SELLER will not be liable for any loss or damage of any nature whatsoever incurred or suffered as a result of any failures or delays in performance due to any cause or circumstances beyond its control, including but not by way of limitation any failures or delays in performance caused by any strikes, lockouts, or labour disputes, fires, acts of God or the public enemy, riots, incendiaries, interference by civil or military authorities, compliance with the laws of Australia or with the orders or policies of any governmental authority, delays in transit or delivery on the part of the transportation companies or communication facilities, or failures of sources of materials. SELLER may, at its option, make deliveries ratably with reference to itself and all its customers.

11. EXPORT OR IMPORT LICENSE

CUSTOMER will procure at its expense any export or import licenses required for any of the material included in the quotation. For any goods being exported from Australia, CUSTOMER agrees to comply fully with all applicable economic sanctions and export control laws and regulations.

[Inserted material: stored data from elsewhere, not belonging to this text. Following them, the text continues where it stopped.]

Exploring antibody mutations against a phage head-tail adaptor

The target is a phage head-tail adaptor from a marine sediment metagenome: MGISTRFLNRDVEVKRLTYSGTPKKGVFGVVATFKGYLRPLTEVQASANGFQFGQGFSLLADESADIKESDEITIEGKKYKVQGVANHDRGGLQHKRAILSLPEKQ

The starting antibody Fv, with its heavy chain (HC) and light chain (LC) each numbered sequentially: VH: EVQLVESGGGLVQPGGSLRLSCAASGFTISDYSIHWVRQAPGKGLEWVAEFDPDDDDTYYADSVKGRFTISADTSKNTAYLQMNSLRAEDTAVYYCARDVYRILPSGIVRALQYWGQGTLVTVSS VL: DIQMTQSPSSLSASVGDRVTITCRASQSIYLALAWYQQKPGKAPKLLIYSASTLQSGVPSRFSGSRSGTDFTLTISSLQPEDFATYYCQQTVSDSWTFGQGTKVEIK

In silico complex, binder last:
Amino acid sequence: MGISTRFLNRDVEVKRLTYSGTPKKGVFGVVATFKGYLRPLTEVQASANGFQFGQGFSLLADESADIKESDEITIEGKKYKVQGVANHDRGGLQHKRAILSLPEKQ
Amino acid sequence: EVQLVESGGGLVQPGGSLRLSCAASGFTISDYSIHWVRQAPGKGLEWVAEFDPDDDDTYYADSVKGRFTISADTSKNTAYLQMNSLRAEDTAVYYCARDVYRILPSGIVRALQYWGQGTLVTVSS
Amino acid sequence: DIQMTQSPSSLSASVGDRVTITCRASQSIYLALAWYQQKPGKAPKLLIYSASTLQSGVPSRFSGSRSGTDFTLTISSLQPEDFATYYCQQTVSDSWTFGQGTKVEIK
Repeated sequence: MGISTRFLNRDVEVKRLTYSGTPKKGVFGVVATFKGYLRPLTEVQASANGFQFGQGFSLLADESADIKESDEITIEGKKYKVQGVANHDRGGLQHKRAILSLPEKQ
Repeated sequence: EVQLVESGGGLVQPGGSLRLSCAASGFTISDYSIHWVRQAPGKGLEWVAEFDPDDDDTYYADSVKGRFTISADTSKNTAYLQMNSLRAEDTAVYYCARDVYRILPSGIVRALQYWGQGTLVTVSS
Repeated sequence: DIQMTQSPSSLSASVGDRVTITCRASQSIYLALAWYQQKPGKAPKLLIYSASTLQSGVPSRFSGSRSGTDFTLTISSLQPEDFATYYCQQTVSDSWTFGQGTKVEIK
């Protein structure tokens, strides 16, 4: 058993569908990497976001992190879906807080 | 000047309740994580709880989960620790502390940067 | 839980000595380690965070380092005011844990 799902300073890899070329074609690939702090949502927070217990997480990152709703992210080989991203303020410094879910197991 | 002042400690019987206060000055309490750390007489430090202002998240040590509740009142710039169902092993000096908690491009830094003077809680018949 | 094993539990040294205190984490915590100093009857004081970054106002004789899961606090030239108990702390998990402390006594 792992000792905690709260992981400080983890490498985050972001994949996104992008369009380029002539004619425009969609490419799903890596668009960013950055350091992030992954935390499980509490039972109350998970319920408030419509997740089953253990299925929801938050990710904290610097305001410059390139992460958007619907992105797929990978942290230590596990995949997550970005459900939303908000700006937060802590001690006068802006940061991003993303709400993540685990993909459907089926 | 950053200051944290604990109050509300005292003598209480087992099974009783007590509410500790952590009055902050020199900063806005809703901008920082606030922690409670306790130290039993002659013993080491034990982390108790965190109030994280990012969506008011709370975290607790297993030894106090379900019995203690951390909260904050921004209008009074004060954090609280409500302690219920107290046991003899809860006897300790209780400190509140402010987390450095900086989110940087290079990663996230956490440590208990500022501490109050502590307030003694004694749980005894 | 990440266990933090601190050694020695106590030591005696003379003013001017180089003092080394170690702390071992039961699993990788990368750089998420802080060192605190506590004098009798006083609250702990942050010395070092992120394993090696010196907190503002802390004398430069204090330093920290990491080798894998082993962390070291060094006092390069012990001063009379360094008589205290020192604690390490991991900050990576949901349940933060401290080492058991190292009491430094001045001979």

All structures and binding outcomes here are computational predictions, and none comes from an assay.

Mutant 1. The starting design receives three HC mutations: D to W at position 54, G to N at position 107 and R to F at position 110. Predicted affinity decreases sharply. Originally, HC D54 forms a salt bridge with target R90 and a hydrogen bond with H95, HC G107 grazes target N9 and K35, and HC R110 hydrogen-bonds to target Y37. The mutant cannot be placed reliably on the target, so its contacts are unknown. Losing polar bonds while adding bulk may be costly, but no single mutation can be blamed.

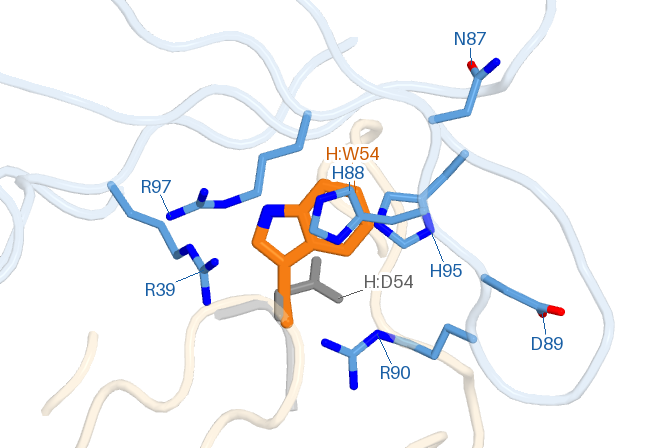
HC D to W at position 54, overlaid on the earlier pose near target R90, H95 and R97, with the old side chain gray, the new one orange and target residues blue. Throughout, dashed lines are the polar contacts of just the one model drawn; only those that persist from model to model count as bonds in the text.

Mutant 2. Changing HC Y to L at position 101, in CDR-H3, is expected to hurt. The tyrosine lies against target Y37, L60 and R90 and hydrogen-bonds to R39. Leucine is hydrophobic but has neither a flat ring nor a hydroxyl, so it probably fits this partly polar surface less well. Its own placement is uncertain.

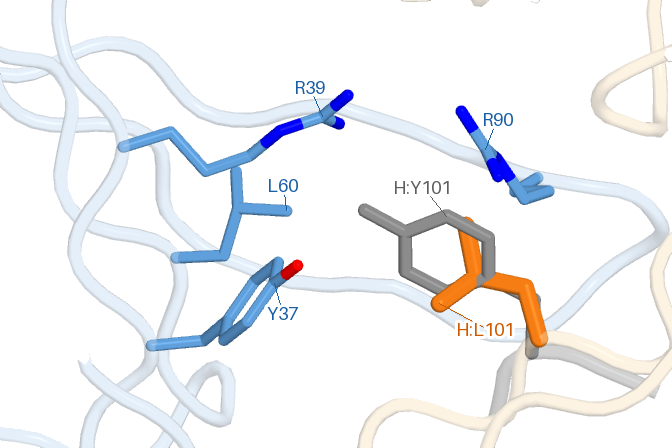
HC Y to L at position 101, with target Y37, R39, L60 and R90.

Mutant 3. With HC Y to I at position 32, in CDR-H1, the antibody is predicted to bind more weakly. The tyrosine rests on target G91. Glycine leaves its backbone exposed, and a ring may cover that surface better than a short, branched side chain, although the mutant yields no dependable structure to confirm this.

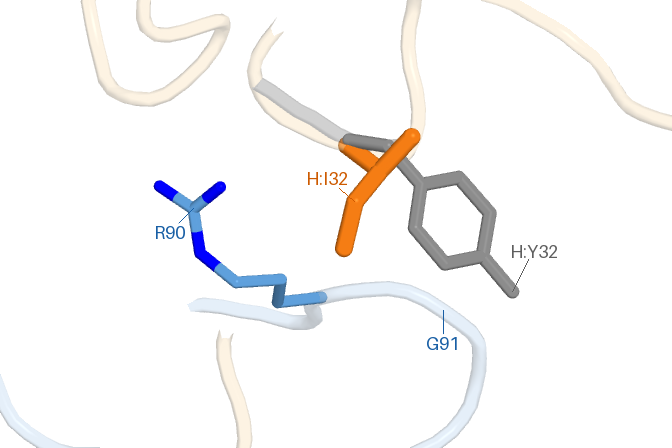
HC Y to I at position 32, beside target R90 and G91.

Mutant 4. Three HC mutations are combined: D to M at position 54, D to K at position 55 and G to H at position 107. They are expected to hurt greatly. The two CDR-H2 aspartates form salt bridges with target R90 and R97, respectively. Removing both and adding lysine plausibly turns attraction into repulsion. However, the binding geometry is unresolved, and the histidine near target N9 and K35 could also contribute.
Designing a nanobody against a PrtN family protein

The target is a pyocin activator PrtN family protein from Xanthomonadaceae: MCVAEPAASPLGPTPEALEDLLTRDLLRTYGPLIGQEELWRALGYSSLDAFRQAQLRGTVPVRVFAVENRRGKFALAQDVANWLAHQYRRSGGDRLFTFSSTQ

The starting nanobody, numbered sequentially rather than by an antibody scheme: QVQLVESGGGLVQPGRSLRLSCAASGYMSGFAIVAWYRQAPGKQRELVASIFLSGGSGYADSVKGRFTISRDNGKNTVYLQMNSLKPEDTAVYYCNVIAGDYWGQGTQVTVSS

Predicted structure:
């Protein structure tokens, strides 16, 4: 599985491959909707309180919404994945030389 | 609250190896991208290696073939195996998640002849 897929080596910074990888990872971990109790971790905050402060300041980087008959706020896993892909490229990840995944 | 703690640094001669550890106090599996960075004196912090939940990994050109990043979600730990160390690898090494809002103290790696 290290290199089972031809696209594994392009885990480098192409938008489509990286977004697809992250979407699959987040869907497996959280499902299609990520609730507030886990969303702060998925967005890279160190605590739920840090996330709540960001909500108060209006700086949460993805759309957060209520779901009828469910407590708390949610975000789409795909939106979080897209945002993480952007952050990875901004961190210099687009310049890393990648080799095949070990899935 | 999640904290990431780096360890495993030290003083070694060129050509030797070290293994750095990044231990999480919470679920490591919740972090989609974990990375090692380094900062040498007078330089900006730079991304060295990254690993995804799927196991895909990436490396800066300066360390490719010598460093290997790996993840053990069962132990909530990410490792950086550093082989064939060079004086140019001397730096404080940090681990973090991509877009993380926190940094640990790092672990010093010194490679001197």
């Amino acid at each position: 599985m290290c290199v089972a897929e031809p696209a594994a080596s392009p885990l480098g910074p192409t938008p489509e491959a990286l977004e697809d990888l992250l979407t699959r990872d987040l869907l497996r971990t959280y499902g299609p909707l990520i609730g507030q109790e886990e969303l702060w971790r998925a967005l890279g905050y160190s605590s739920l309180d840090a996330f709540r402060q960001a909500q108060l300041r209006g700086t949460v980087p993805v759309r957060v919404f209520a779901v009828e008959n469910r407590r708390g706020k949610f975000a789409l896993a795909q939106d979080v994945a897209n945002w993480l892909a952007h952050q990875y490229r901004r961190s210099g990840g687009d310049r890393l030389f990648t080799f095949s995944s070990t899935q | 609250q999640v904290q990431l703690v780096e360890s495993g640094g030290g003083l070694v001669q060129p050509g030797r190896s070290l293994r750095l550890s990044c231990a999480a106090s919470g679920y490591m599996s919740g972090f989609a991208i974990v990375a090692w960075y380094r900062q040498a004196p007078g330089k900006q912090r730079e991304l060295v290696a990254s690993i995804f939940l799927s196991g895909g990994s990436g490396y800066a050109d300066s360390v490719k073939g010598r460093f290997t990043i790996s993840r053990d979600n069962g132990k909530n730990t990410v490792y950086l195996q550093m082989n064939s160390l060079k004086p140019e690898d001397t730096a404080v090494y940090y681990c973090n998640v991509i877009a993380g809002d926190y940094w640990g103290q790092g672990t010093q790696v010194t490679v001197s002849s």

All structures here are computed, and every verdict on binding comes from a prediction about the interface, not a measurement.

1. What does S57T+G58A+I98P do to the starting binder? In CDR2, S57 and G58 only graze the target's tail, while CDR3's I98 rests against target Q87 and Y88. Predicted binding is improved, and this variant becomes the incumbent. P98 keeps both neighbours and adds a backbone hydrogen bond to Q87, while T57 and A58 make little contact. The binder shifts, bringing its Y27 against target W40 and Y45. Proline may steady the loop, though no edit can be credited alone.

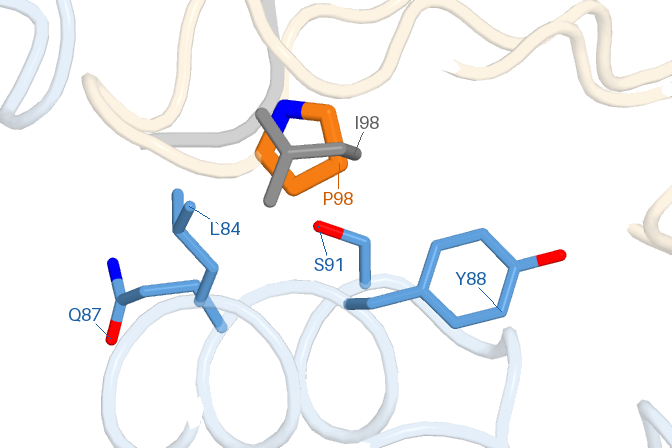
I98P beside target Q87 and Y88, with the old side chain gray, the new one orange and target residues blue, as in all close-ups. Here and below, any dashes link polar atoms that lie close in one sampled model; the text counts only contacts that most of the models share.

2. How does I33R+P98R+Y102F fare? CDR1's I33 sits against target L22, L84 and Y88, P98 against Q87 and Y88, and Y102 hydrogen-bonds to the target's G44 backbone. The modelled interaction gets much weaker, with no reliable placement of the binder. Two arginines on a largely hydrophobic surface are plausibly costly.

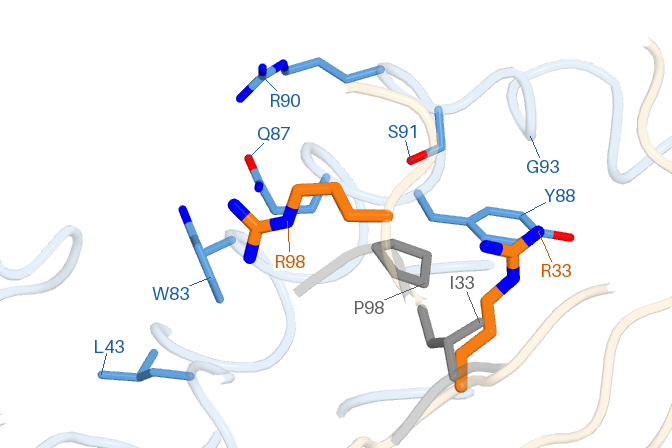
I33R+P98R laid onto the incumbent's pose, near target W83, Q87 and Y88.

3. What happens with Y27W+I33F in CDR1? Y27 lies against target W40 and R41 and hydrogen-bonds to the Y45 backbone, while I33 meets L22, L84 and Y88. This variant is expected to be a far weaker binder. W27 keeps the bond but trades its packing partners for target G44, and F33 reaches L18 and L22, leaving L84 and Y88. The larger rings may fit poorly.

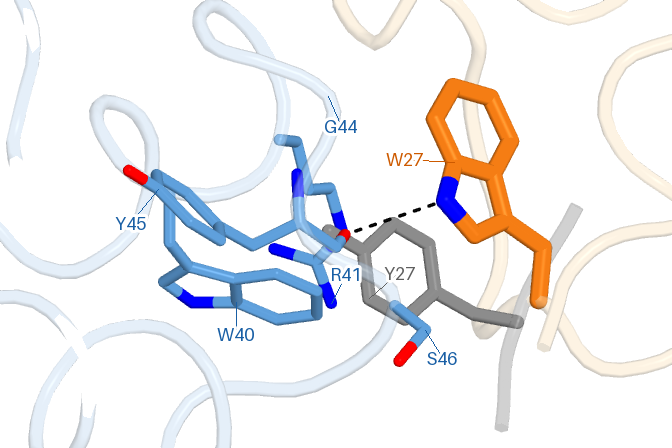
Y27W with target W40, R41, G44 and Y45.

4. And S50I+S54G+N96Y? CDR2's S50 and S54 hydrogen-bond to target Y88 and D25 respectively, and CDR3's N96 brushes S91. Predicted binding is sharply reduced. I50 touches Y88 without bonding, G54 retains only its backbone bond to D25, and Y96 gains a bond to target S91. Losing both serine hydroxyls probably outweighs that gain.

Customer shall not – directly or indirectly – sell, provide, export, re-export, transfer, divert, loan, lease, consign, or otherwise dispose of any equipment, product, services, software, source code, technical data, or technology received from SELLER to or via any person, entity, or destination, or for any activity or end-use restricted by laws or regulations of Australia or any other applicable jurisdiction without obtaining all required government authorisations.